If you use any automated system, relays, etc, or even switches, you can get an instant unstoppable fire if anything goes wrong during switching.
For instance, if one of the relays' contacts welds shut, and your system attempts to open it and then it closes the next relay, it's now shorting across whatever the stuck relay was supposed to have disconnected, pouring full battery current directly thru that connection.
You can add fuses to ensure that when this kind of failure happens, it at least doesnt' take out more than the relay itself. But now the pack doesn't work in either mode, until you replace the fuse after troulbeshooting and fixing the problem. (you don't want to replace the fuse until *after* you fix it).
Another problem is that relays have mechanical contacts, and if they are not springy enough, then sufficient bumps or vibration can cause them to either disconnect or even (less likely) connect. Either case could cause arcing across the contacts (because it would happen under load, unlike normal switching), and arcing can eitehr burn contacts to make them no longer connect, or it can weld them togehter so they can no longer disconnect.

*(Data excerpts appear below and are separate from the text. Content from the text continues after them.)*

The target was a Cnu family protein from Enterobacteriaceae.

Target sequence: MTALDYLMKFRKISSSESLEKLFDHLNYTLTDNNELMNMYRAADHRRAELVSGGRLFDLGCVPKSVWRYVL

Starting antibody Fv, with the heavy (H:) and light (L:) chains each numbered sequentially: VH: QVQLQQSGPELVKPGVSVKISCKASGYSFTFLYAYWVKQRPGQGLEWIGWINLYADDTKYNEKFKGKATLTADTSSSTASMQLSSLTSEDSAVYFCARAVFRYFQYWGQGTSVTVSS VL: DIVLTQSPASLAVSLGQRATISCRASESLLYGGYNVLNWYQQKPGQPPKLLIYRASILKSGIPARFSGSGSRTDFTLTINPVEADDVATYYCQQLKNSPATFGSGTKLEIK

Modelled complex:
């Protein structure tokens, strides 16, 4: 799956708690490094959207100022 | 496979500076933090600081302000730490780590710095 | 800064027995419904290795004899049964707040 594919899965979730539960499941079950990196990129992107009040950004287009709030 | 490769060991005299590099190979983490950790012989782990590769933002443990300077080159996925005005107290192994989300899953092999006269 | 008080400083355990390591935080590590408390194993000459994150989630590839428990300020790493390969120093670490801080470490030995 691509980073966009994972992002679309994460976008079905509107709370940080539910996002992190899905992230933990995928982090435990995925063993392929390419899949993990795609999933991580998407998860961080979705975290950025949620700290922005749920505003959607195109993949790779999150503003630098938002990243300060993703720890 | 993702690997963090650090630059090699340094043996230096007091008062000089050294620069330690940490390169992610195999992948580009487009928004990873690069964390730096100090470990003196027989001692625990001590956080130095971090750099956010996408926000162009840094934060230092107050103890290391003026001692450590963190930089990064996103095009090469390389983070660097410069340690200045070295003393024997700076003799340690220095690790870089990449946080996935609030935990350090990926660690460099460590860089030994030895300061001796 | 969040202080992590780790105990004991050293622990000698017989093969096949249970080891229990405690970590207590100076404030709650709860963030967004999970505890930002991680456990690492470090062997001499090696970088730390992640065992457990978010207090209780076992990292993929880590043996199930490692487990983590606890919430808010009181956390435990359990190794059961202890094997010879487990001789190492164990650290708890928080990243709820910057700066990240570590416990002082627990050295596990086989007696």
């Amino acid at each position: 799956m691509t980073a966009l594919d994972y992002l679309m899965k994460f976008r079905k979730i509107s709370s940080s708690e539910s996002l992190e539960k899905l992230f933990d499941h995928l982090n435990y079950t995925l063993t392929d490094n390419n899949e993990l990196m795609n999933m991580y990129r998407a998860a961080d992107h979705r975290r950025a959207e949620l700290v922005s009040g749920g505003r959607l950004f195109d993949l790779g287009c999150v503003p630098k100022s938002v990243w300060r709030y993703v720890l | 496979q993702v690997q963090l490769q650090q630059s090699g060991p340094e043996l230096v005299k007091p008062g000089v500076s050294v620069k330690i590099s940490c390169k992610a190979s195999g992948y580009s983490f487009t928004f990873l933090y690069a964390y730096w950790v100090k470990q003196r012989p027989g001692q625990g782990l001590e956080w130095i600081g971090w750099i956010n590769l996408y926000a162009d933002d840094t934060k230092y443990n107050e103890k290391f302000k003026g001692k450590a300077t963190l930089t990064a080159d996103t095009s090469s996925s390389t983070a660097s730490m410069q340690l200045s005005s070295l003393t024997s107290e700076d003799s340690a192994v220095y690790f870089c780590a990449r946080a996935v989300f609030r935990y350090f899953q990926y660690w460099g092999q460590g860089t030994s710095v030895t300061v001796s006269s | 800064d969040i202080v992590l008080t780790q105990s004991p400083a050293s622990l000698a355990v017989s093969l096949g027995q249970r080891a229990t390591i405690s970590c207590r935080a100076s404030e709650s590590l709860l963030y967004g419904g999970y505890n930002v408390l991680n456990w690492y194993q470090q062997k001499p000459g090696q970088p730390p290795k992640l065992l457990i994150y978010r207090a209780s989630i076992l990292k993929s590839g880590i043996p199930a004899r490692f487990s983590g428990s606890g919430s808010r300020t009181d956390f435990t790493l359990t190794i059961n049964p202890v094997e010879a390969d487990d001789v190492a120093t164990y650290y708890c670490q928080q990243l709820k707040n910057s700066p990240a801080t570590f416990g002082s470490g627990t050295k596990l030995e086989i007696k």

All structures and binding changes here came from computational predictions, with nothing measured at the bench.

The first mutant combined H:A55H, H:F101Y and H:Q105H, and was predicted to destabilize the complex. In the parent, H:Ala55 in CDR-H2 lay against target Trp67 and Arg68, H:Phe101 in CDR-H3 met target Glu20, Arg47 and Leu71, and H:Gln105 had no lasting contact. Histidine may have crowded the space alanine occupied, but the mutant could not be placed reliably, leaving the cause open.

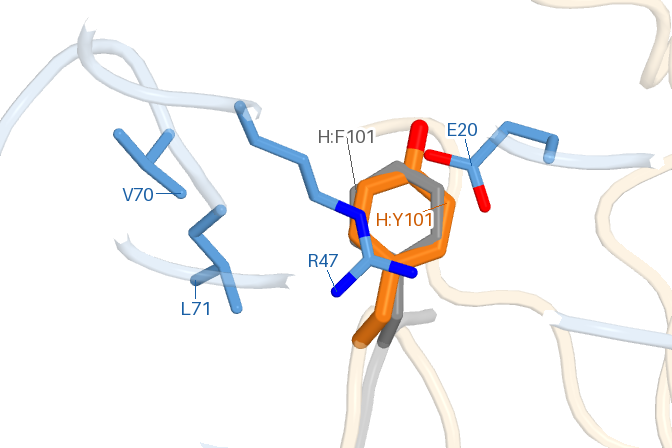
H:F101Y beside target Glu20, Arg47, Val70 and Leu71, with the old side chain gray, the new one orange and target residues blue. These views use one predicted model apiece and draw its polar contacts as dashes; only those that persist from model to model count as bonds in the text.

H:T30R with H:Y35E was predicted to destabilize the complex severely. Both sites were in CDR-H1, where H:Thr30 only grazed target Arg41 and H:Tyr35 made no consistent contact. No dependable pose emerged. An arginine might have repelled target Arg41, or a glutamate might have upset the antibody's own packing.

If I were going to do this at all (whcih I wouldn't), I'd use keyed connectors as a plug that must be completely removed from one configuration, and replaced with a different plug for the other configuration. My personal preference is for Anderson SB50s (and larger), because tehy are desigend with mounting points for handles, etc., making them easy to use for this purpose. PP45/75/etc wold also work since they can be keyed in many ways, so the configuration plugs CANNOT be plugged in the wrong way.
What I would *really* do, to have speed available, and *also* range, is just leave the pack wired as the high voltage configuration, because it has exactly the same Wh available in either configuration, so ti has exactly the same available range.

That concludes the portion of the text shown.